Jesús Quiroga se enteró de la fiesta como los demás, por las redes sociales. Era en una casa. Todo ilegal, como corresponde a los tiempos que corren. Lo que no sabía era que iba a protagonizar una pelea. Y que iba a morir en ella. Un botellazo en la cabeza. Una infinidad de golpes en el cuerpo. Jesús, 20 años, entregó su último suspiro después de una fiesta trucha en medio de la pandemia.
Fue en una casa de la avenida El Quebracho, en el barrio San Lucas, de Córdoba. El fiscal que investiga la pelea, Tomás Casas, ordenó detener a cuatro jóvenes: uno de 20, como el muerto; y tres pibes de entre 16 y 17 años. Son, por lo que se sabe hasta ahora, los responsables de la golpiza propinada a Jesús. Una gresca, trompadas, patadas, y, en algún momento, el botellazo en la cabeza.
Los amigos de Jesús lo vieron malherido, lo cargaron en un auto y lo llevaron al hospital de la capital cordobesa. Allí murió, sin que los médicos pudieran hacer gran cosa. Las heridas causadas por los golpes eran muchas. El golpe en la cabeza, demasiado fuerte.

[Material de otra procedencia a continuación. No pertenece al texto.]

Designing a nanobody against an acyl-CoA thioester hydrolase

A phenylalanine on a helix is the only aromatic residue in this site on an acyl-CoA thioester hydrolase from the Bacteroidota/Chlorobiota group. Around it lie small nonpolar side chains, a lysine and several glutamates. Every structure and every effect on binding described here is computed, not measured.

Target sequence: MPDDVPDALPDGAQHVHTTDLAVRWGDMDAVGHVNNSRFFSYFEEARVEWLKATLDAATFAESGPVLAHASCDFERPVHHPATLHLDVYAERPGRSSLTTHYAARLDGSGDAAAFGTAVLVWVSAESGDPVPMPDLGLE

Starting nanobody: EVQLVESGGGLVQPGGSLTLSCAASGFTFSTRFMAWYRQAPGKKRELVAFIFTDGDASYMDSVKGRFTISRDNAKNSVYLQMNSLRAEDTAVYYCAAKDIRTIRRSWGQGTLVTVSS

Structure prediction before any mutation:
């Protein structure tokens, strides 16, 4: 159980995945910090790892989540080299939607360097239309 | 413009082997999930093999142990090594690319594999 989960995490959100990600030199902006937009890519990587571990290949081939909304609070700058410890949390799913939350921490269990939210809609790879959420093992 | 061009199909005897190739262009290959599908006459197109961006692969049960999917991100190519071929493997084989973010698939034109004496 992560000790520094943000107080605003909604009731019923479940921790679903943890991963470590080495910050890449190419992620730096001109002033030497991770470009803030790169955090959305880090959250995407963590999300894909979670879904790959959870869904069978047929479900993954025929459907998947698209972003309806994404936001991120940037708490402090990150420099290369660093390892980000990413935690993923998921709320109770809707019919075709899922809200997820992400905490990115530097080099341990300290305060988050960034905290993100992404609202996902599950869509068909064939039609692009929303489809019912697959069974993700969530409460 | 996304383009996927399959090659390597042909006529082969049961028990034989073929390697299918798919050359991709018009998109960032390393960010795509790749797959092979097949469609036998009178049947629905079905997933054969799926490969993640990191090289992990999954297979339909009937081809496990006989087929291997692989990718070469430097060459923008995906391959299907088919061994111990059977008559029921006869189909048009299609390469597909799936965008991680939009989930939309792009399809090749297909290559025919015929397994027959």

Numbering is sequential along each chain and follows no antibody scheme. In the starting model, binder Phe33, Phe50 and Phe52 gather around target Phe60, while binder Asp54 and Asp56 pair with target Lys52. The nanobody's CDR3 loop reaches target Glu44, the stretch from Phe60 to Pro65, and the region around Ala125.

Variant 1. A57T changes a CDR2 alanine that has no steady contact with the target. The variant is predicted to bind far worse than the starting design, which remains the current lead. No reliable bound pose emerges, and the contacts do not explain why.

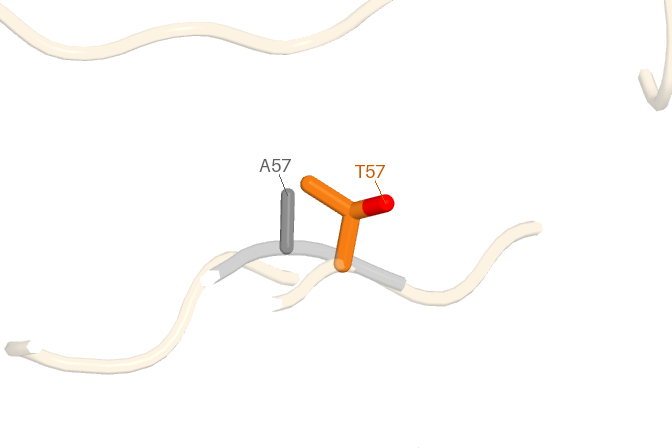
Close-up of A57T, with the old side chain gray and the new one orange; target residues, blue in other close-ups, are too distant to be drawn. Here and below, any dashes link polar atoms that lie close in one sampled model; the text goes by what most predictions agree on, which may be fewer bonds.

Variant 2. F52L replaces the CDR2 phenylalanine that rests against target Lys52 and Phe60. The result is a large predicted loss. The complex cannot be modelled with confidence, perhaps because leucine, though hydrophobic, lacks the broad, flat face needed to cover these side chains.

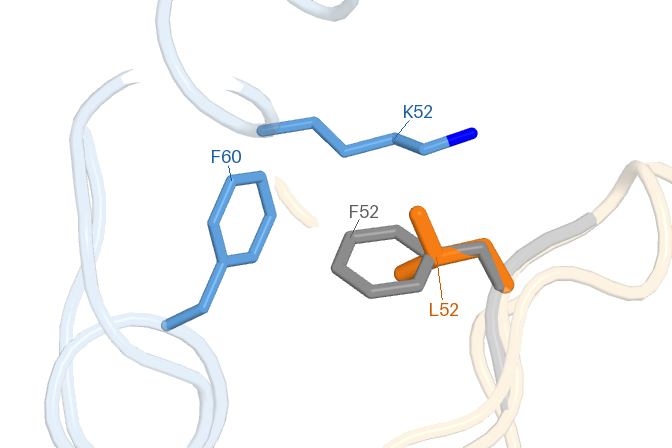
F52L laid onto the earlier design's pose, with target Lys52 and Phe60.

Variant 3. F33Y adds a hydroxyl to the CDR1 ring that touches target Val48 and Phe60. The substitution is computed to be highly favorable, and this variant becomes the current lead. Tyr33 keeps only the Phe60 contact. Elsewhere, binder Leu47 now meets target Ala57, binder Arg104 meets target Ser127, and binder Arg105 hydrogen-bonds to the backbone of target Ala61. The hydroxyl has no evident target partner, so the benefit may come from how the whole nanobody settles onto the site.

Jesús Quiroga murió, pues, un poco como consecuencia de la pandemia, que produce estas fiestas “clandestinas”, que no son, en realidad, ningún misterio escondido, pues se convocan por las redes sociales, a las que cualquiera tiene acceso. Es una modalidad creciente. Aquí, en Neuquén, en Río Negro, ya comenzaron a proliferar, con la llegada de los calores, y la ansiedad irrefrenable por “juntadas” que legalmente se niegan.
¿Qué se puede hacer? Poco y nada, me temo. La sociedad está quedando náufraga de control, de continentes. Librada a la improvisación que otorga una libertad restringida pero jamás doblegada.